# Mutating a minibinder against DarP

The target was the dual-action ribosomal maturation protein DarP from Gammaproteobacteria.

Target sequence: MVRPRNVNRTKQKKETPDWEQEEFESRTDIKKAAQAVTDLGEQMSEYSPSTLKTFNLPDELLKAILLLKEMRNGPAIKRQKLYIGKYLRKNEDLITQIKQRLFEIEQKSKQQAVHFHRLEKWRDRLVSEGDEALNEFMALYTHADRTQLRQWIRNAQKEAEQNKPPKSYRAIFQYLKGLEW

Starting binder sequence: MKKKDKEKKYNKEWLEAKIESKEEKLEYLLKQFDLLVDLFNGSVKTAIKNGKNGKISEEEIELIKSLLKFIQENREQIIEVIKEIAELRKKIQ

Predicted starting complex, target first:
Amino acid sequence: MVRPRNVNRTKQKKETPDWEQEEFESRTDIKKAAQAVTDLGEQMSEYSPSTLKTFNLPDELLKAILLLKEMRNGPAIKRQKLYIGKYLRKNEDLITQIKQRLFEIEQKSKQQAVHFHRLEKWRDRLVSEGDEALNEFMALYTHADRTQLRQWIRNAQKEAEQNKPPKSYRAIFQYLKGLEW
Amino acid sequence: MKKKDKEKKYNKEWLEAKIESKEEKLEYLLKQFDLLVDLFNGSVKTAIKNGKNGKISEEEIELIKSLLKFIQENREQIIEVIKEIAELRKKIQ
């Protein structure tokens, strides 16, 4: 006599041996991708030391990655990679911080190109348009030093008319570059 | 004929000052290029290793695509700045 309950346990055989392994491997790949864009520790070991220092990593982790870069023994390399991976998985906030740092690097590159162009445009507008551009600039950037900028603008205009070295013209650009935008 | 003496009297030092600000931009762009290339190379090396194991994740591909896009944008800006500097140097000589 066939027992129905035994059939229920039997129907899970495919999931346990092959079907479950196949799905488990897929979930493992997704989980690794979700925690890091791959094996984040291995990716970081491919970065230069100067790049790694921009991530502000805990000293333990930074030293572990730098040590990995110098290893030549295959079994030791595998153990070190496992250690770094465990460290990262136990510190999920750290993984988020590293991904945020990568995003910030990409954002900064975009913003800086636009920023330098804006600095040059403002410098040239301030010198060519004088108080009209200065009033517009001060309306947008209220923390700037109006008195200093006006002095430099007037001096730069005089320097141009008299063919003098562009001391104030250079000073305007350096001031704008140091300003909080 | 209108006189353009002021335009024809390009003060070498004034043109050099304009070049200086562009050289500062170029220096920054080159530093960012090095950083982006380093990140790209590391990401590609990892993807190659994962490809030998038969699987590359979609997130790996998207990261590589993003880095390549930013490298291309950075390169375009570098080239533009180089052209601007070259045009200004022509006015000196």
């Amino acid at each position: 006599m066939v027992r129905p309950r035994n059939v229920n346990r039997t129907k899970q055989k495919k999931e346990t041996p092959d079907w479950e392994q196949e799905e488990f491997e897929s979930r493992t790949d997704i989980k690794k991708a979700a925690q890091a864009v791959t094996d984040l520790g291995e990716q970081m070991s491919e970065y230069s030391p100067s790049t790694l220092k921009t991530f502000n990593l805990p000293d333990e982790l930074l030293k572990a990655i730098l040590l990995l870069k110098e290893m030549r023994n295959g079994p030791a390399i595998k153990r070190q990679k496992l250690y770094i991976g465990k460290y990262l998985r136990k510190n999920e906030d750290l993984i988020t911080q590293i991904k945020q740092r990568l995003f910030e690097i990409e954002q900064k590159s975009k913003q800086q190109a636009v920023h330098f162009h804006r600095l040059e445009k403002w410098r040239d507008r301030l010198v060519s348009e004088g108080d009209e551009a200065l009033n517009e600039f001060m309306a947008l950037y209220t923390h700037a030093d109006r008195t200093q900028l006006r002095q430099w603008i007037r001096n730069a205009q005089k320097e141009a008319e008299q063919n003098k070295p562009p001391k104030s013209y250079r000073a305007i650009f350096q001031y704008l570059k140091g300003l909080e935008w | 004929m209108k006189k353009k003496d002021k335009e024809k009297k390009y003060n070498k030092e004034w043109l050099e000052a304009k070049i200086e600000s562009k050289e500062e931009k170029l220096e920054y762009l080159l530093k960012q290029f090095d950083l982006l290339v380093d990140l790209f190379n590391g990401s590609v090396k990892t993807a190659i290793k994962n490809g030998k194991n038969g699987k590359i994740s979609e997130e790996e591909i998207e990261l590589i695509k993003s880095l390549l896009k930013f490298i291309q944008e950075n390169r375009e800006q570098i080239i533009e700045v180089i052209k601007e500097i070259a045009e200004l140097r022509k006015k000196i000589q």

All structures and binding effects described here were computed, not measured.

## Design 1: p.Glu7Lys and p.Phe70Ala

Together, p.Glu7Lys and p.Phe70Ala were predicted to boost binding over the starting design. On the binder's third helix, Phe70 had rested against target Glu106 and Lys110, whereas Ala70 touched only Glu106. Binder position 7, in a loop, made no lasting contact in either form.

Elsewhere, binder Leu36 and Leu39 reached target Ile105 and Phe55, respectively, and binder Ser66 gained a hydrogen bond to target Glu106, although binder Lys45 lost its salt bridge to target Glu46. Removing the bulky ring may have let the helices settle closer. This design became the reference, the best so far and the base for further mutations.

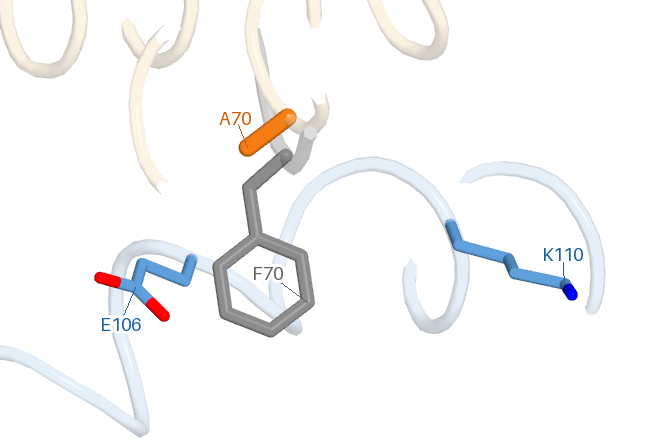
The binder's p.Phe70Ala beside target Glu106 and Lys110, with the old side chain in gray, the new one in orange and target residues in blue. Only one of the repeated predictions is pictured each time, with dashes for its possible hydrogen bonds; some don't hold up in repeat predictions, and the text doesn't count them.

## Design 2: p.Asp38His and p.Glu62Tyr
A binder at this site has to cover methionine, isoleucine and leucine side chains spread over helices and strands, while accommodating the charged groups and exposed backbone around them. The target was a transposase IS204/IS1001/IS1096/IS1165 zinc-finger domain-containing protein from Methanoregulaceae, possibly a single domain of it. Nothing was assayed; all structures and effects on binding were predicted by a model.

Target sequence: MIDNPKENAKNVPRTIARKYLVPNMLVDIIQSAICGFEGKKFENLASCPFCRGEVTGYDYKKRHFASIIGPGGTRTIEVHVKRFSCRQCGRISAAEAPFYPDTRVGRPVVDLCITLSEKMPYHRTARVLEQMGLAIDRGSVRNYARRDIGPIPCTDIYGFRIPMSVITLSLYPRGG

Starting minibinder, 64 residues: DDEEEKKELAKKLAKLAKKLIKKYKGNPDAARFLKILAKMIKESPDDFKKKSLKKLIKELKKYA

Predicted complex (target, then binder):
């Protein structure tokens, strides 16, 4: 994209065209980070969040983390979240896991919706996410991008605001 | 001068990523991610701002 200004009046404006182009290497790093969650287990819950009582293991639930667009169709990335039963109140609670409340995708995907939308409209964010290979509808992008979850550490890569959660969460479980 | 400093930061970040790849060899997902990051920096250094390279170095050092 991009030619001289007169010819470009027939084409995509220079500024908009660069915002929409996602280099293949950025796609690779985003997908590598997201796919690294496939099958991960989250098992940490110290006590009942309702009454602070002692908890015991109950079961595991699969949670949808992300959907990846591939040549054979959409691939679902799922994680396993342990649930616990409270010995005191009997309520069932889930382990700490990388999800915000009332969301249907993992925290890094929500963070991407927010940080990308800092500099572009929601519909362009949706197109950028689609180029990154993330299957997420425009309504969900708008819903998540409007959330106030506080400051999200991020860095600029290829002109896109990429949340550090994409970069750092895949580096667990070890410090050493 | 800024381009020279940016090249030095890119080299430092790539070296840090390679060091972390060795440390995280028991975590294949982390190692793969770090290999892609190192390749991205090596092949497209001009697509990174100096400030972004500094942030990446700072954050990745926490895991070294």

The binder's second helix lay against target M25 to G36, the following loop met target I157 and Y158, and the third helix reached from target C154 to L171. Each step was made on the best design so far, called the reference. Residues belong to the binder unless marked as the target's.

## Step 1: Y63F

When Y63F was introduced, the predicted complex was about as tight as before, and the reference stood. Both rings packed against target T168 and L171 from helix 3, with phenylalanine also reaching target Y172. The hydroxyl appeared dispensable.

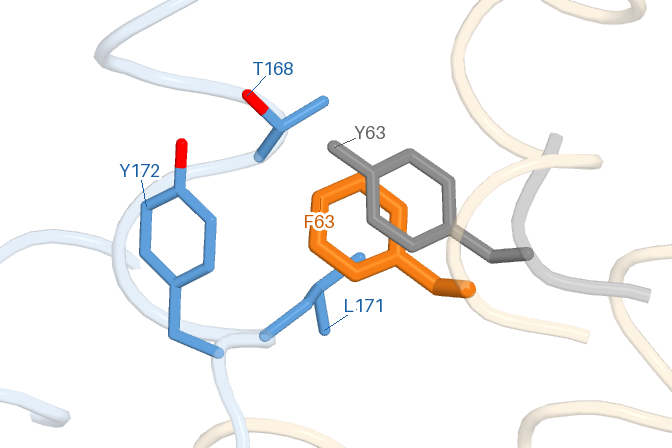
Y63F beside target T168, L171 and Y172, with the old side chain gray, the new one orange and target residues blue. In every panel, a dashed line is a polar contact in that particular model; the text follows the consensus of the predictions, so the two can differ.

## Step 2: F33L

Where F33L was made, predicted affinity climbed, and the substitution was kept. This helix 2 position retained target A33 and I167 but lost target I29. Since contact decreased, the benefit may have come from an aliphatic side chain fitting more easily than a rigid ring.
◆ ◆ ◆ ◆ ◆
**Work request**. If a line of the records includes the string "over", copy it out.

**Problem solution**.
Together, p.Glu7Lys and p.Phe70Ala were predicted to boost binding over the starting design. On the binder's third helix, Phe70 had rested against target Glu106 and Lys110, whereas Ala70 touched only Glu106. Binder position 7, in a loop, made no lasting contact in either form.
A binder at this site has to cover methionine, isoleucine and leucine side chains spread over helices and strands, while accommodating the charged groups and exposed backbone around them. The target was a transposase IS204/IS1001/IS1096/IS1165 zinc-finger domain-containing protein from Methanoregulaceae, possibly a single domain of it. Nothing was assayed; all structures and effects on binding were predicted by a model.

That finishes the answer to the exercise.